Wednesday, November 28, 2012

Frustrated and Hungry

Bubble this, bubble that, drink your water, drink more water, exercise, drink milk, drink more water.

Last weekend was Thanksgiving and I TOTALLY blew everything about the above list.

Now, I DID bubble what I ate, I did write down everything that I ate.  But let's just say that there were a few extra bubbles on those pages.  And there was food that did not really have bubbles to fill out!

So I get up on Monday morning and weigh myself and I lost 4 pounds.  WHAT?

Yes, I had lost 4 pounds over the Thanksgiving holiday weekend.

Most of the 5 days off I spent sleeping in as late as I wanted, which usually meant that I slept right through breakfast and my morning "snack" of milk.  I would eat lunch, I would eat supper and yes, I would eat snacks at the movie.

We went to the movie 4 times over the weekend.  I ate snacks at each one.  And yet, I still lost 4 pounds?!

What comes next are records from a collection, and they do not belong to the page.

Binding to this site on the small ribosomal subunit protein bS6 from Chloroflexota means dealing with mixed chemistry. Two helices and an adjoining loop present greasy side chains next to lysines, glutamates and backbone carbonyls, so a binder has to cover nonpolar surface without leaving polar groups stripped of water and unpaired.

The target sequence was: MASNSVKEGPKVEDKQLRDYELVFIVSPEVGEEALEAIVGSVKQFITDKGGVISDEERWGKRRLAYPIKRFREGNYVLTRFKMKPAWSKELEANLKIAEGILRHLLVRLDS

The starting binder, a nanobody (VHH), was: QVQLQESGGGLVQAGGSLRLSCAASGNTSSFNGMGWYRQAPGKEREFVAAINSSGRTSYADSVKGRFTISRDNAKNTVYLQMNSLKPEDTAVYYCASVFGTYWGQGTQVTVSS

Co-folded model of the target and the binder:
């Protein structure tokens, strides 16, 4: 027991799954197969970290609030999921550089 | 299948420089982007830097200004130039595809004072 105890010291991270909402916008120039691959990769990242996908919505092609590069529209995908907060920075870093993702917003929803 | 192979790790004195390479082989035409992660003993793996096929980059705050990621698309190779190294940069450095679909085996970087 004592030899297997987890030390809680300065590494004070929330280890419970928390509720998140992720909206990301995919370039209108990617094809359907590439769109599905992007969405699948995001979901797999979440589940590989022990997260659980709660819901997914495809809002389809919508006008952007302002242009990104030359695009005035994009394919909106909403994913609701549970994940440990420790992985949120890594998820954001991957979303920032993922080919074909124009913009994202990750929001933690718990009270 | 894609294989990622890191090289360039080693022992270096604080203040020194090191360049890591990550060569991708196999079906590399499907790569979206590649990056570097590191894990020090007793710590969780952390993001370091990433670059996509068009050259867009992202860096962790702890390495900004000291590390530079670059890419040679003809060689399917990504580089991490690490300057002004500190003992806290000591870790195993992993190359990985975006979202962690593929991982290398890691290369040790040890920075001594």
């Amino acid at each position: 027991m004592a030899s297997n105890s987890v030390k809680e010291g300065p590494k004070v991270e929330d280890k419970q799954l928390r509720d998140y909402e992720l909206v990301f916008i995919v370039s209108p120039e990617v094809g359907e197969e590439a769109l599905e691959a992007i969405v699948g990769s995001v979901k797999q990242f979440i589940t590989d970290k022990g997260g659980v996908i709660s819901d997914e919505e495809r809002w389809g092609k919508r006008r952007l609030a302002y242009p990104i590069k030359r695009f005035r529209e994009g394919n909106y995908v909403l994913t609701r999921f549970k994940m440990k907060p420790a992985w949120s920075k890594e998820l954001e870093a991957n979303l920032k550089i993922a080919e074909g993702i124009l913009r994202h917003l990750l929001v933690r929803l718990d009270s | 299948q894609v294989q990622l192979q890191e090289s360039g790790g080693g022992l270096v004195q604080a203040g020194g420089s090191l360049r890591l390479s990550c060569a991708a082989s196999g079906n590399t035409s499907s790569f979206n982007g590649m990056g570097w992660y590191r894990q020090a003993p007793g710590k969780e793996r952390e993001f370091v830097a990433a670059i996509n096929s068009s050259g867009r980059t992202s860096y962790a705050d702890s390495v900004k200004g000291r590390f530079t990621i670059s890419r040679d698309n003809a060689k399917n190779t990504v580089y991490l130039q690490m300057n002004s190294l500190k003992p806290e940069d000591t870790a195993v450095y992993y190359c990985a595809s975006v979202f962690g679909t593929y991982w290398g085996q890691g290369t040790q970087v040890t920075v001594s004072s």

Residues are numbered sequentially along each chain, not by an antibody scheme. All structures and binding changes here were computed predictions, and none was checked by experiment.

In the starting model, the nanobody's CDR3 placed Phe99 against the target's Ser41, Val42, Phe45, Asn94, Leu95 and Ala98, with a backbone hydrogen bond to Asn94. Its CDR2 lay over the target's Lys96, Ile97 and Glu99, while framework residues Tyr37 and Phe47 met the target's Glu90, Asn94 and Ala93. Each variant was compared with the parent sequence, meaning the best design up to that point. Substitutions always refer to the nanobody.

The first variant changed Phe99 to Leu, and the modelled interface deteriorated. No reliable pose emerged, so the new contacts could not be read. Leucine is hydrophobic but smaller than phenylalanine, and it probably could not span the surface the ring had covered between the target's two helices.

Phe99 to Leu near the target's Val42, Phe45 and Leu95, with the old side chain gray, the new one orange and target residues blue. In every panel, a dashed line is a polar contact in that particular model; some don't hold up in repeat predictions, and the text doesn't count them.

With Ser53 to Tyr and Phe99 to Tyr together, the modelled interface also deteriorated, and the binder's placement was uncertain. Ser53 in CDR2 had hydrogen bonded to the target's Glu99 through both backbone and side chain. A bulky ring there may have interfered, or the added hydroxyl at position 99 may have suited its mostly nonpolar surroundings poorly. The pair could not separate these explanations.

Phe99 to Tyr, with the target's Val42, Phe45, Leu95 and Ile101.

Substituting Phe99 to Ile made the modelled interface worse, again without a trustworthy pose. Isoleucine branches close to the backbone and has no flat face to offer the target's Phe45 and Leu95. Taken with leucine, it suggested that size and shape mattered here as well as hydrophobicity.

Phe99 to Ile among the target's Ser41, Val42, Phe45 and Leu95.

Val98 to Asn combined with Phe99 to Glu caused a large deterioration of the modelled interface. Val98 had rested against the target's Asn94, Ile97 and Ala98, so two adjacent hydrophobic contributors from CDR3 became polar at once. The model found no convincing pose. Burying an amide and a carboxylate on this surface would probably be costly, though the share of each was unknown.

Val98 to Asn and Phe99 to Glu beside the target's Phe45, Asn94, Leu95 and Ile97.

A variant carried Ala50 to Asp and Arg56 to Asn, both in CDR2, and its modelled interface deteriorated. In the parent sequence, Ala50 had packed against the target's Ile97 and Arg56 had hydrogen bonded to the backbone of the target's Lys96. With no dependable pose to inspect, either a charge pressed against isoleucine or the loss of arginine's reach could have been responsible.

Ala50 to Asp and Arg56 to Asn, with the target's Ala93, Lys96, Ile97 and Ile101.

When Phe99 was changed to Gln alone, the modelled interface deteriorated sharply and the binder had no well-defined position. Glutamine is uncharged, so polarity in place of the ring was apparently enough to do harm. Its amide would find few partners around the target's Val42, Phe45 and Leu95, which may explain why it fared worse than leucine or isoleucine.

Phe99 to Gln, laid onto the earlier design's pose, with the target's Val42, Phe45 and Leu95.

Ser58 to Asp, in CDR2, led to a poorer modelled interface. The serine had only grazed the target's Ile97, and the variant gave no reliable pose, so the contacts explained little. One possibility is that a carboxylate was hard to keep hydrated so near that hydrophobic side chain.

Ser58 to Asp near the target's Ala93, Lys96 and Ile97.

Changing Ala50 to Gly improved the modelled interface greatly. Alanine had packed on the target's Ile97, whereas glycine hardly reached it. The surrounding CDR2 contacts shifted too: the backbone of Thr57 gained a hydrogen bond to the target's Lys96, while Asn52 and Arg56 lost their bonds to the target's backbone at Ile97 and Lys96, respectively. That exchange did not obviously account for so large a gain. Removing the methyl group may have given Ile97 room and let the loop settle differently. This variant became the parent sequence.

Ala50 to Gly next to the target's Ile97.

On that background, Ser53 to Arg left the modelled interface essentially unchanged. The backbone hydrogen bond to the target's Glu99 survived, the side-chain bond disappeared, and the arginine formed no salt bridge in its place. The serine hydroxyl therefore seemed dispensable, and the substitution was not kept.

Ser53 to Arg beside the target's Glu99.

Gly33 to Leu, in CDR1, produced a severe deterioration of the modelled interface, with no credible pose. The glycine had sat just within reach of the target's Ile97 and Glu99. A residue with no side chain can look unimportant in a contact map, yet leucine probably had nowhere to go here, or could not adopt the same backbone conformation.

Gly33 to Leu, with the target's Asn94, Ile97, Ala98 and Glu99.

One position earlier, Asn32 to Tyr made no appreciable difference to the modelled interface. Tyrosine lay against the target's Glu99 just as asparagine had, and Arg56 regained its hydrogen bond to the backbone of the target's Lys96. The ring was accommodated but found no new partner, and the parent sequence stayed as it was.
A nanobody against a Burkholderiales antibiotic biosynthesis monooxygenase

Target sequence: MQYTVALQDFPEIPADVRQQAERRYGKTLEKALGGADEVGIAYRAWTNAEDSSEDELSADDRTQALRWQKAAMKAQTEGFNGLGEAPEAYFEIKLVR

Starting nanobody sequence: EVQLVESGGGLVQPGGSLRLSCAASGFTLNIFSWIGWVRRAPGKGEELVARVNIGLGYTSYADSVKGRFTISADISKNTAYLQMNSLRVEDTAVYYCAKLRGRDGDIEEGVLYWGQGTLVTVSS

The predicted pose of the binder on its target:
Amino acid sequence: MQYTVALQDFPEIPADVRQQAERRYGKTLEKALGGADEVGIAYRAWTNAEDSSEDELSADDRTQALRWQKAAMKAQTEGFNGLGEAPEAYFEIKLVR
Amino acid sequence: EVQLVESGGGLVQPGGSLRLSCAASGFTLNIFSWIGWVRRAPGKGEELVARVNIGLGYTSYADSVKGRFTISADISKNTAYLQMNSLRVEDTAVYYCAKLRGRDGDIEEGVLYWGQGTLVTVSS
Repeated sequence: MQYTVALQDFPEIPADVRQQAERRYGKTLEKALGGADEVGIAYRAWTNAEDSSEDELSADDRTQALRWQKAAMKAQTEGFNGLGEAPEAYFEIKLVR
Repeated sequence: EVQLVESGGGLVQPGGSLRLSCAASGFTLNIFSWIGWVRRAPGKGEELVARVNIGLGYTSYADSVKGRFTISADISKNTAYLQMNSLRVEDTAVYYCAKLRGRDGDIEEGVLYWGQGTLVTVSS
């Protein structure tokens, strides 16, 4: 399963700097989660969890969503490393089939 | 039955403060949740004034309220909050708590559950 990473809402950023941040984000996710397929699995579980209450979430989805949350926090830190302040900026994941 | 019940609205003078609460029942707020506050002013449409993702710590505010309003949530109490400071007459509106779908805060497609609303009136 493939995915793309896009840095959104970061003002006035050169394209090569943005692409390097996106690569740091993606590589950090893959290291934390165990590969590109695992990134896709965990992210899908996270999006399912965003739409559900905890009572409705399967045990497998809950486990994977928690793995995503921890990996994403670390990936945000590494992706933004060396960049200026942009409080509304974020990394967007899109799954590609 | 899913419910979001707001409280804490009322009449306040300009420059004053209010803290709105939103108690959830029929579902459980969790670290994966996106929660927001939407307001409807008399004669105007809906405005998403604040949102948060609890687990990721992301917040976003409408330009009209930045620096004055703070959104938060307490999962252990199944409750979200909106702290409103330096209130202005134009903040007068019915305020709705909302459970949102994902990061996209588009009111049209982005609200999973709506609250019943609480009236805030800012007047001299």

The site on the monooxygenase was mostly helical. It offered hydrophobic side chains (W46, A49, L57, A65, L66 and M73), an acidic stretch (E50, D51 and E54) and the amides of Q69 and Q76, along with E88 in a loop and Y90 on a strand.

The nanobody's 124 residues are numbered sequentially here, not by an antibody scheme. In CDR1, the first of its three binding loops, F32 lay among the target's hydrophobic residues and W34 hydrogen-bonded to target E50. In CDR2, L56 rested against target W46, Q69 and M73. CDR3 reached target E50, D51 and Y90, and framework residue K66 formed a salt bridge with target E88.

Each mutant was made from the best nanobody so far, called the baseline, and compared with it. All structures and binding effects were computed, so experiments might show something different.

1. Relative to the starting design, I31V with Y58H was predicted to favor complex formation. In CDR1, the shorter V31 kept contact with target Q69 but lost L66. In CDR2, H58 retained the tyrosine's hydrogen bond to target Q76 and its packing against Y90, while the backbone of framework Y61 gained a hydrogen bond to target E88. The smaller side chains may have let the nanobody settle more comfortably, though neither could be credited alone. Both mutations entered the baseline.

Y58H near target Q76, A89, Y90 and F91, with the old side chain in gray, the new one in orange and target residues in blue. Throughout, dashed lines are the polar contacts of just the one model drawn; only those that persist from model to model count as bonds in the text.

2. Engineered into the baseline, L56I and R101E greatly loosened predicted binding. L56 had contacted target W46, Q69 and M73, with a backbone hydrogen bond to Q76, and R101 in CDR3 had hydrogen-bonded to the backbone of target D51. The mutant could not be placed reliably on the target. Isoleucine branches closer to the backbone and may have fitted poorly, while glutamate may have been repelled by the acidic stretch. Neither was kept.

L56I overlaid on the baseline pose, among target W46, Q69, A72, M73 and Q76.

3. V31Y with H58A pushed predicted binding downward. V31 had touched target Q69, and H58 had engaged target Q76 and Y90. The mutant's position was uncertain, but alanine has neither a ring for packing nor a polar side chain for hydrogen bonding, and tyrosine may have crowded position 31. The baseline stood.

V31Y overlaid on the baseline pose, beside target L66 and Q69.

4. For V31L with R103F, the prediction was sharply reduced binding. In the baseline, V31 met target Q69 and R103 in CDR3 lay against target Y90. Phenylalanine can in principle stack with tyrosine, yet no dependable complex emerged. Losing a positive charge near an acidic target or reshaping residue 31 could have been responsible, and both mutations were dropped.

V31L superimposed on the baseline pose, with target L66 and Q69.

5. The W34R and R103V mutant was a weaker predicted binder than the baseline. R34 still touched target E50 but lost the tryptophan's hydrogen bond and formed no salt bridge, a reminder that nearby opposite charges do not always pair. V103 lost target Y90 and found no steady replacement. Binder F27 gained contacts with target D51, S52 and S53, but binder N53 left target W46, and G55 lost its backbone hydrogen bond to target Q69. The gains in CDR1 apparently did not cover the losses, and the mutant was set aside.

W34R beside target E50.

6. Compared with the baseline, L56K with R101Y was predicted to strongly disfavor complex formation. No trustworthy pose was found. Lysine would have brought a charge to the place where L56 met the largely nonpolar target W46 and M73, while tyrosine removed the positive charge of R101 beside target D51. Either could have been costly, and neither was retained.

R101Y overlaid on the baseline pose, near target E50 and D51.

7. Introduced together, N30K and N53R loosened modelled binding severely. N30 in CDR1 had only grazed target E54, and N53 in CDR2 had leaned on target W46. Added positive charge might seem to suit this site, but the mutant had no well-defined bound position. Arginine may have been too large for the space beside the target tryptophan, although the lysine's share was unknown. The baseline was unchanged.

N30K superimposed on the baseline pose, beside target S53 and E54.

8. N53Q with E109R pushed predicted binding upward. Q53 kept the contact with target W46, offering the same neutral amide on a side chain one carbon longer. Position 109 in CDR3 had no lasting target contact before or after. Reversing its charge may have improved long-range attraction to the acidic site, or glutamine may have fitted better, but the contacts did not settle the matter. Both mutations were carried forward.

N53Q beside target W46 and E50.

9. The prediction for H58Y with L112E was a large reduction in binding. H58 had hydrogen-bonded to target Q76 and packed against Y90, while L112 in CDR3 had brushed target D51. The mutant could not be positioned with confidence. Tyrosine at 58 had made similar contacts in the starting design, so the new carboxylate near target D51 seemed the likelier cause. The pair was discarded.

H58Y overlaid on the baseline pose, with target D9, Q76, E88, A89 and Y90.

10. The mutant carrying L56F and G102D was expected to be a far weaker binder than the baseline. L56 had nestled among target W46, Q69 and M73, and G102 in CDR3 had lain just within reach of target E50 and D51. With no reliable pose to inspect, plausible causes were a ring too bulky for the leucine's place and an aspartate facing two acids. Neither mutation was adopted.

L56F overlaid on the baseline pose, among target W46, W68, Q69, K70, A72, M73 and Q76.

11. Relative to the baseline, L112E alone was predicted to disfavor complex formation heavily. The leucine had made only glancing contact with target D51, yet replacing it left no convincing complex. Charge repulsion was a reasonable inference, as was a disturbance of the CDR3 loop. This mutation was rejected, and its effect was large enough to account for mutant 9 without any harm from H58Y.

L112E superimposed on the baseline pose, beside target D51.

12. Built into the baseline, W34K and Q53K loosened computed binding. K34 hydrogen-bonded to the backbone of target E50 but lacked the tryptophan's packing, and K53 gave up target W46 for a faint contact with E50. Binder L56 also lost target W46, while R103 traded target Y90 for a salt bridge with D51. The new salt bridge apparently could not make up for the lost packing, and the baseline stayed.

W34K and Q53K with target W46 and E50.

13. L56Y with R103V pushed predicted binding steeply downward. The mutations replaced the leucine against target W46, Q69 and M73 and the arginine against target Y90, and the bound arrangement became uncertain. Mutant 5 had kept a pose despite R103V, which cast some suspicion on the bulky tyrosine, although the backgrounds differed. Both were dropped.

Now, 3 days later, I've been up at normal times again, eating my healthy breakfast and having my mid-morning snack of milk.  I've been making sure to drink my water, etc.  Kind of worked on getting back on the wagon after falling off.

So I'm going to lose more weight, right?  NO - I've put those 4 pounds back on.

OK, so that is the most frustrating thing EVER.

Break all the rules, eat like crap.  Enjoy pie with home made whipping cream, eat pretzel bites at the movie (dipped in nacho cheese), snack on cookies Mike is baking......and I lose 4 pounds.

I can't believe that the skipping of breakfast and those few calories I actually eat then would mean losing pounds.  Especially considering that I was eating WAY more calories in all the snacking I was doing.

And now that I'm back on the restricted calorie diet, and actually sticking to it, I put pounds back on.

THIS is why I hate "dieting" and focusing on eating right.  When I do what I am supposed to do, follow the rules, I either maintain weight or gain weight.  But when I "cheat" and eat what tastes good, I lose weight.

How in the heck am I supposed to make sense of that?  How is that supposed to inspire me to stick to this restricted diet and deprive myself of the nummy foods I love....like chocolate!!

So I am looking forward to seeing the dietitian in a couple of weeks and asking about this.  Feeling very frustrated and hungry.